Nos primeiros dias do Universo, quando a Via Láctea ainda era apenas um bebé cósmico, campos magnéticos poderosos podem tê-la esmagado e ter tido um grande impacto no seu crescimento.

Em entrevista ao NewScientist, astrofísicos da Universidade de Cambridge disseram que as suas simulações sugeriram que a Via Láctea seria significativamente maior hoje, se não fosse pelos campos magnéticos primordiais incrivelmente poderosos que ajudaram a moldar o Universo.

Em simulações de uma galáxia semelhante à Via Láctea, a equipa de astrofísicos removeu os efeitos dos campos magnéticos e observou a galáxia crescer mais 45% em volume, de acordo com um estudo que está disponível na plataforma de pré-publicação ArXiv desde o mês passado.

“É um parâmetro muito importante que geralmente é esquecido porque é muito difícil de entender teoricamente”, disse o investigador Sergio Martin-Alvarez, em declarações à New Scientist. “Mas isto pode mudar potencialmente tudo o que sabemos sobre os estágios iniciais do Universo até aos dias modernos”.

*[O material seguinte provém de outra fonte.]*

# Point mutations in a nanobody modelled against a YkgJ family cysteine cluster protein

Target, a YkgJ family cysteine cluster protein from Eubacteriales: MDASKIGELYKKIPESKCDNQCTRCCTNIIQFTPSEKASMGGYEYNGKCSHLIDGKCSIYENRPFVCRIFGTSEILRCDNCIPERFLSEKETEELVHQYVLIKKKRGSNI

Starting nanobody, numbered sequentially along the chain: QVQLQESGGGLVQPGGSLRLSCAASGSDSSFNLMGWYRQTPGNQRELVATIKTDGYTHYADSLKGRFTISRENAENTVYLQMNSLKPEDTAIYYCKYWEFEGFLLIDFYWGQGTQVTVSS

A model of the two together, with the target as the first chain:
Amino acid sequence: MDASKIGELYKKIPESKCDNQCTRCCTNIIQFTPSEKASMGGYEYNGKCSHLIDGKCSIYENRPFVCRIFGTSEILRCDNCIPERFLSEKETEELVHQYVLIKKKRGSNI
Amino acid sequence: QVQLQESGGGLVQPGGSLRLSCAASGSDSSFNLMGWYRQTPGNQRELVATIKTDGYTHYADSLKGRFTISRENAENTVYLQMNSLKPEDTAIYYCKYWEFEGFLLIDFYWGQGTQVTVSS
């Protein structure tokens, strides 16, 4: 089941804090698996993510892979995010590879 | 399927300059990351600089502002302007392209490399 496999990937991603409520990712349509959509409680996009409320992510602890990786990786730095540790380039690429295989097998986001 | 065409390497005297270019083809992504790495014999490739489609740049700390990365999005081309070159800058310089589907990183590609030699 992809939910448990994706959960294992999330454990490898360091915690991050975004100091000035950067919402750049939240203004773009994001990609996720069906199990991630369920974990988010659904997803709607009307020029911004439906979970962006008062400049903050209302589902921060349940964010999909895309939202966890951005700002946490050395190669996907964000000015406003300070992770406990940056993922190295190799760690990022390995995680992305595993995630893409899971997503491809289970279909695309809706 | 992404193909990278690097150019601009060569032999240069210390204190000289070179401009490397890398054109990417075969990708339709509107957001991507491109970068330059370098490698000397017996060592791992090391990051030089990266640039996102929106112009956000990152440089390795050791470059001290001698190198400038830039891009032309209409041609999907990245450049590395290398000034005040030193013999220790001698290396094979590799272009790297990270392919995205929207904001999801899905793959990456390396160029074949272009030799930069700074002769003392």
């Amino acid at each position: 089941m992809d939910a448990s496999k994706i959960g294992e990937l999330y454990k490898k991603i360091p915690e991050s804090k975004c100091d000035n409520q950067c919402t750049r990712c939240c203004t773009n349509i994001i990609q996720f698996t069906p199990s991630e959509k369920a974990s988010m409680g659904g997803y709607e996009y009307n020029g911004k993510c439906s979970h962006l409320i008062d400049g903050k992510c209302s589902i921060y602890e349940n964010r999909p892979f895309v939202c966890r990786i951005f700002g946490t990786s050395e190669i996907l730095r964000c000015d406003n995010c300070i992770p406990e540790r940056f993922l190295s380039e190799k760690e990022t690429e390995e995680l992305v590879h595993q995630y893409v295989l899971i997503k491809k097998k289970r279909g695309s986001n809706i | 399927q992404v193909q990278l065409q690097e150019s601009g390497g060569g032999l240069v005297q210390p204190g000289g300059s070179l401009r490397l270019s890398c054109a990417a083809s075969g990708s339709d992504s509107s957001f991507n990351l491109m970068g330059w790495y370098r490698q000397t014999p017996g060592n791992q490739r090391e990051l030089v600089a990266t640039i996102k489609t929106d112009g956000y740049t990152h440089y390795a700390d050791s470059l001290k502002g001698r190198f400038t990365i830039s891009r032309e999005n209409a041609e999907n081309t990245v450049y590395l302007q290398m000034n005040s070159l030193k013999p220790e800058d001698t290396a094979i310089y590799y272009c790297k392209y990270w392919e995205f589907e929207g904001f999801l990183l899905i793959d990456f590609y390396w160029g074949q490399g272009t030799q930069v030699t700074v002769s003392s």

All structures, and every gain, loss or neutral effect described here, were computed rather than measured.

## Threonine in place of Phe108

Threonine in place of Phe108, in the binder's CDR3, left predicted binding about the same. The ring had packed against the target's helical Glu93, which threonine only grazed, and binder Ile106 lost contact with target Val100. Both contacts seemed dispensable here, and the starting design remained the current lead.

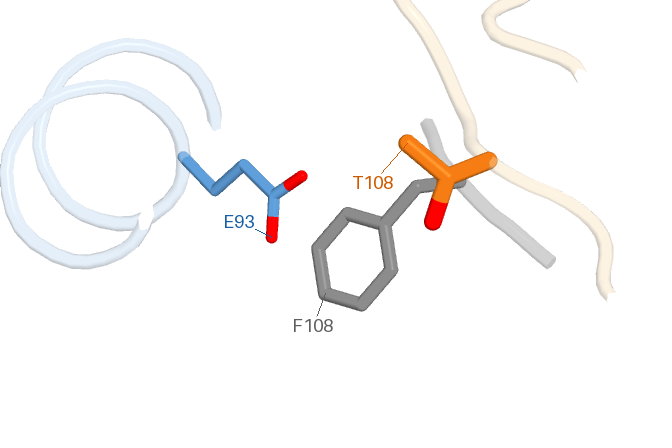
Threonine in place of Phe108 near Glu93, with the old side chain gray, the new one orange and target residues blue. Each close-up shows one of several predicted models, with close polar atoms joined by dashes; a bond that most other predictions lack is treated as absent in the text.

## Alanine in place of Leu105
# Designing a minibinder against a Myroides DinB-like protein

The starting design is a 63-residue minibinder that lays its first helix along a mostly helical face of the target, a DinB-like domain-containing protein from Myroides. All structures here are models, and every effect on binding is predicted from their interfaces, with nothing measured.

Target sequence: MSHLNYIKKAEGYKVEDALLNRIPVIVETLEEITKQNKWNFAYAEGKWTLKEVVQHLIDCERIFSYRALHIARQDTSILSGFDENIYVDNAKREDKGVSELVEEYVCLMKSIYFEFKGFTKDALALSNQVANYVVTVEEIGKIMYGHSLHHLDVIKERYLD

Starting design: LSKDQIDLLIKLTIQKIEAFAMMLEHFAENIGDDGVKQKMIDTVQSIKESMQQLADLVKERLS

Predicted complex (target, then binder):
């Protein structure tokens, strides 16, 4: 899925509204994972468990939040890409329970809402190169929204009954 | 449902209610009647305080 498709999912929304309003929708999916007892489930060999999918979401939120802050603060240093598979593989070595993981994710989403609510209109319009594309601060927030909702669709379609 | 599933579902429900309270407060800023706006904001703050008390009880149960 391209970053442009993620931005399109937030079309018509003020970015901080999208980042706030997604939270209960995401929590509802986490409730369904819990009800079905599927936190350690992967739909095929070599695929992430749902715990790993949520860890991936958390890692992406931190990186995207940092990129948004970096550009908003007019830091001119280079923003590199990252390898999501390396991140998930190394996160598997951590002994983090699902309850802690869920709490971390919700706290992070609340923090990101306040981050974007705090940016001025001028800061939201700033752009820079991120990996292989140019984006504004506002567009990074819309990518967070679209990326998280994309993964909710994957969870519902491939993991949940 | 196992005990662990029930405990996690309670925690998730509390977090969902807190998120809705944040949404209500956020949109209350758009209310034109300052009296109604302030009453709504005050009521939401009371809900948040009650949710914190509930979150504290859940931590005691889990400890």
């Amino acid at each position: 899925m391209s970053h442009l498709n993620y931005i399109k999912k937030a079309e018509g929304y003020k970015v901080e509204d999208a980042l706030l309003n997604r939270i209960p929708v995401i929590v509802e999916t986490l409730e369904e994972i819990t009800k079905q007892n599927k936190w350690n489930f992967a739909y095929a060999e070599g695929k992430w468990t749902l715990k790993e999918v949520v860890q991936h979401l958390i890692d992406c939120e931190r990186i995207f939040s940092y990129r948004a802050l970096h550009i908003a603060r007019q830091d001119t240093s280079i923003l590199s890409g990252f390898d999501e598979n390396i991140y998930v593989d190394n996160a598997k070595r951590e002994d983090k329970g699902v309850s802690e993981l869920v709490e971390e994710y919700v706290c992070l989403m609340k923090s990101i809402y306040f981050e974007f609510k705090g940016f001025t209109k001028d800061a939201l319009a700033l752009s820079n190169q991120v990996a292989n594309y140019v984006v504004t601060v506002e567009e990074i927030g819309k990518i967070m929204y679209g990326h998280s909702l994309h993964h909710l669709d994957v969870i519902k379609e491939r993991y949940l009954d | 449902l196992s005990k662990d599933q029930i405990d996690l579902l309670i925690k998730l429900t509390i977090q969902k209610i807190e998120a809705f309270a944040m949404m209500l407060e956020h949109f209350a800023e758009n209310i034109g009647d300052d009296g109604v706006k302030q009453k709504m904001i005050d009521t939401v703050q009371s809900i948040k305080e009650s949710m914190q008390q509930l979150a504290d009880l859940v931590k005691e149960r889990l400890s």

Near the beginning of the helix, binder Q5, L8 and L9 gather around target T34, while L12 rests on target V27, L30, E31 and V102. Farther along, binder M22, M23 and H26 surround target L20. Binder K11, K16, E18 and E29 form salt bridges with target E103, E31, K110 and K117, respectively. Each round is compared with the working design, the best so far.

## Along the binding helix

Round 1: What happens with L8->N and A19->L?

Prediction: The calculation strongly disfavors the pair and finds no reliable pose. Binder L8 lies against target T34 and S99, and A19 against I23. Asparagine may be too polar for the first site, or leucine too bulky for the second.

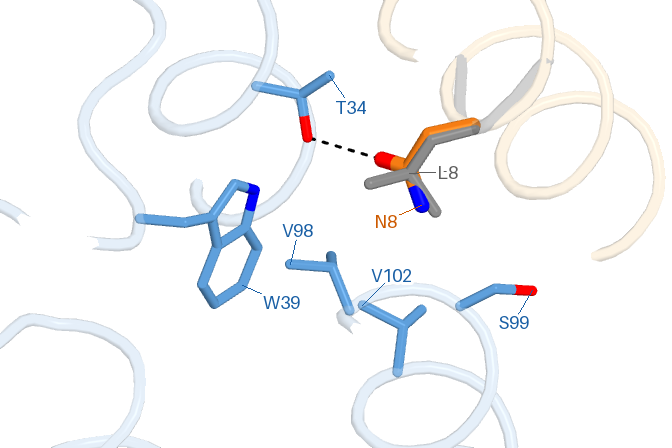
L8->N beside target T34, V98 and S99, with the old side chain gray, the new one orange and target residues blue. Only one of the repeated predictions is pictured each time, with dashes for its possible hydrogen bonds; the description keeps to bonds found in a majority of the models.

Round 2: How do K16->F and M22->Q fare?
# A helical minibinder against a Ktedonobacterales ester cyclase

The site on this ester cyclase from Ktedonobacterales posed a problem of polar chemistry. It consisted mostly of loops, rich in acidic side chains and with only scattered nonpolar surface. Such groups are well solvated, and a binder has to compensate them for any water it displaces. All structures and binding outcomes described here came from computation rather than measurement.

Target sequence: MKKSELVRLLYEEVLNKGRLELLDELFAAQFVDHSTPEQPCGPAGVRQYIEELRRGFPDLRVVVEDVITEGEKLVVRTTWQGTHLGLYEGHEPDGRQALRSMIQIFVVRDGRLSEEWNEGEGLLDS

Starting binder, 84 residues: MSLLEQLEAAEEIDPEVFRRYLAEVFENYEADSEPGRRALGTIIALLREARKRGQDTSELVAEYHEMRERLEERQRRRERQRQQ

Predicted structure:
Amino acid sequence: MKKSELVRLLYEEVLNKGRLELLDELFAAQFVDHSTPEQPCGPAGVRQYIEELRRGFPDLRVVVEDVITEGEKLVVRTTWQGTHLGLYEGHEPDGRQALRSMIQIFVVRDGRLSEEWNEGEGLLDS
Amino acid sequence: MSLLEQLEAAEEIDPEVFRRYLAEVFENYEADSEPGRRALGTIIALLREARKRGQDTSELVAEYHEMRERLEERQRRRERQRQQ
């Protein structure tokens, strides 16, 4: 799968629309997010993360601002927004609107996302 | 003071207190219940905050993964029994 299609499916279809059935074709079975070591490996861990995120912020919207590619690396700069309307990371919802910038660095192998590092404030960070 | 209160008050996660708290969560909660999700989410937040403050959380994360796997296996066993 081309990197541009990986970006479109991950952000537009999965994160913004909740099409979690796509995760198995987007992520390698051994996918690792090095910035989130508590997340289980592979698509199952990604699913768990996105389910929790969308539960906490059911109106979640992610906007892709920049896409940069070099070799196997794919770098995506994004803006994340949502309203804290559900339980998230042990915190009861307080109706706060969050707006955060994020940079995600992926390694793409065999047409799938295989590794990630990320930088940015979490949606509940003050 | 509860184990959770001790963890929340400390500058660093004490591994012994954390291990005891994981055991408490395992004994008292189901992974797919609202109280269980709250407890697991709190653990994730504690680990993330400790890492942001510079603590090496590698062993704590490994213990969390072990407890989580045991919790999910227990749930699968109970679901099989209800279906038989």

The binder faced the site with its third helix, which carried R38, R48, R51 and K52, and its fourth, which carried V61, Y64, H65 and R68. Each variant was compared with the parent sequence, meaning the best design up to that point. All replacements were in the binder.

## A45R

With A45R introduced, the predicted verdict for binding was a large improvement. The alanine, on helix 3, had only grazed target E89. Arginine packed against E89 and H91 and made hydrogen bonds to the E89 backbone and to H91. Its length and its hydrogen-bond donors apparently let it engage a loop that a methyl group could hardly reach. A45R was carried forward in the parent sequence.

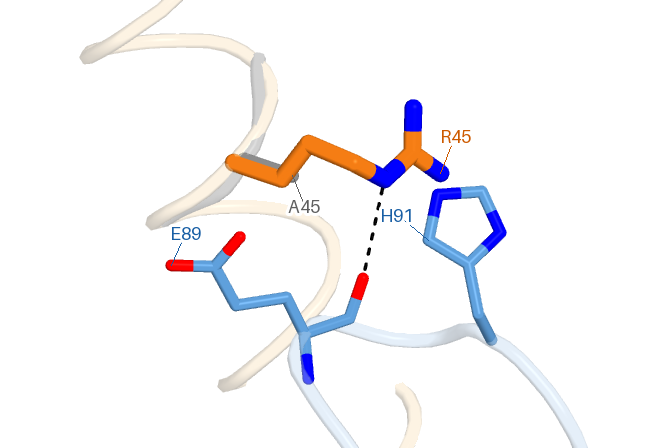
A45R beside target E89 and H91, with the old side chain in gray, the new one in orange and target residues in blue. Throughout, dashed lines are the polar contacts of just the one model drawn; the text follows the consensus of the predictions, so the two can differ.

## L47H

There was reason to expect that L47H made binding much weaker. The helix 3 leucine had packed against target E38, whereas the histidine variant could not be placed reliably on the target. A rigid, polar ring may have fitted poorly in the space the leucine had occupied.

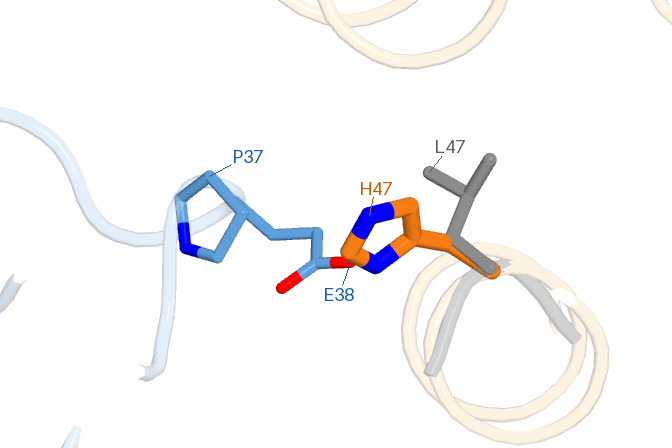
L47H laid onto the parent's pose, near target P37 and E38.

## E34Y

Estes campos magnéticos também podem ser a força motriz que explica a forma como buracos negros supermassivos se formaram no centro de galáxias, como o buraco negro Sagitário A * no centro da Via Láctea. Segundo os cientistas, esmagar galáxias para dentro daria aos buracos negros nascentes toneladas de forragem

.

“Se uma galáxia está concentrada no seu centro, existe mais material para alimentar um buraco negro e consegue  aumentar a sua massa rapidamente”, disse Martin-Alvarez.

Este estudo poderia ajudar a explicar a forma como as galáxias se formaram desde o início do Universo e como chegaram às suas formas atuais.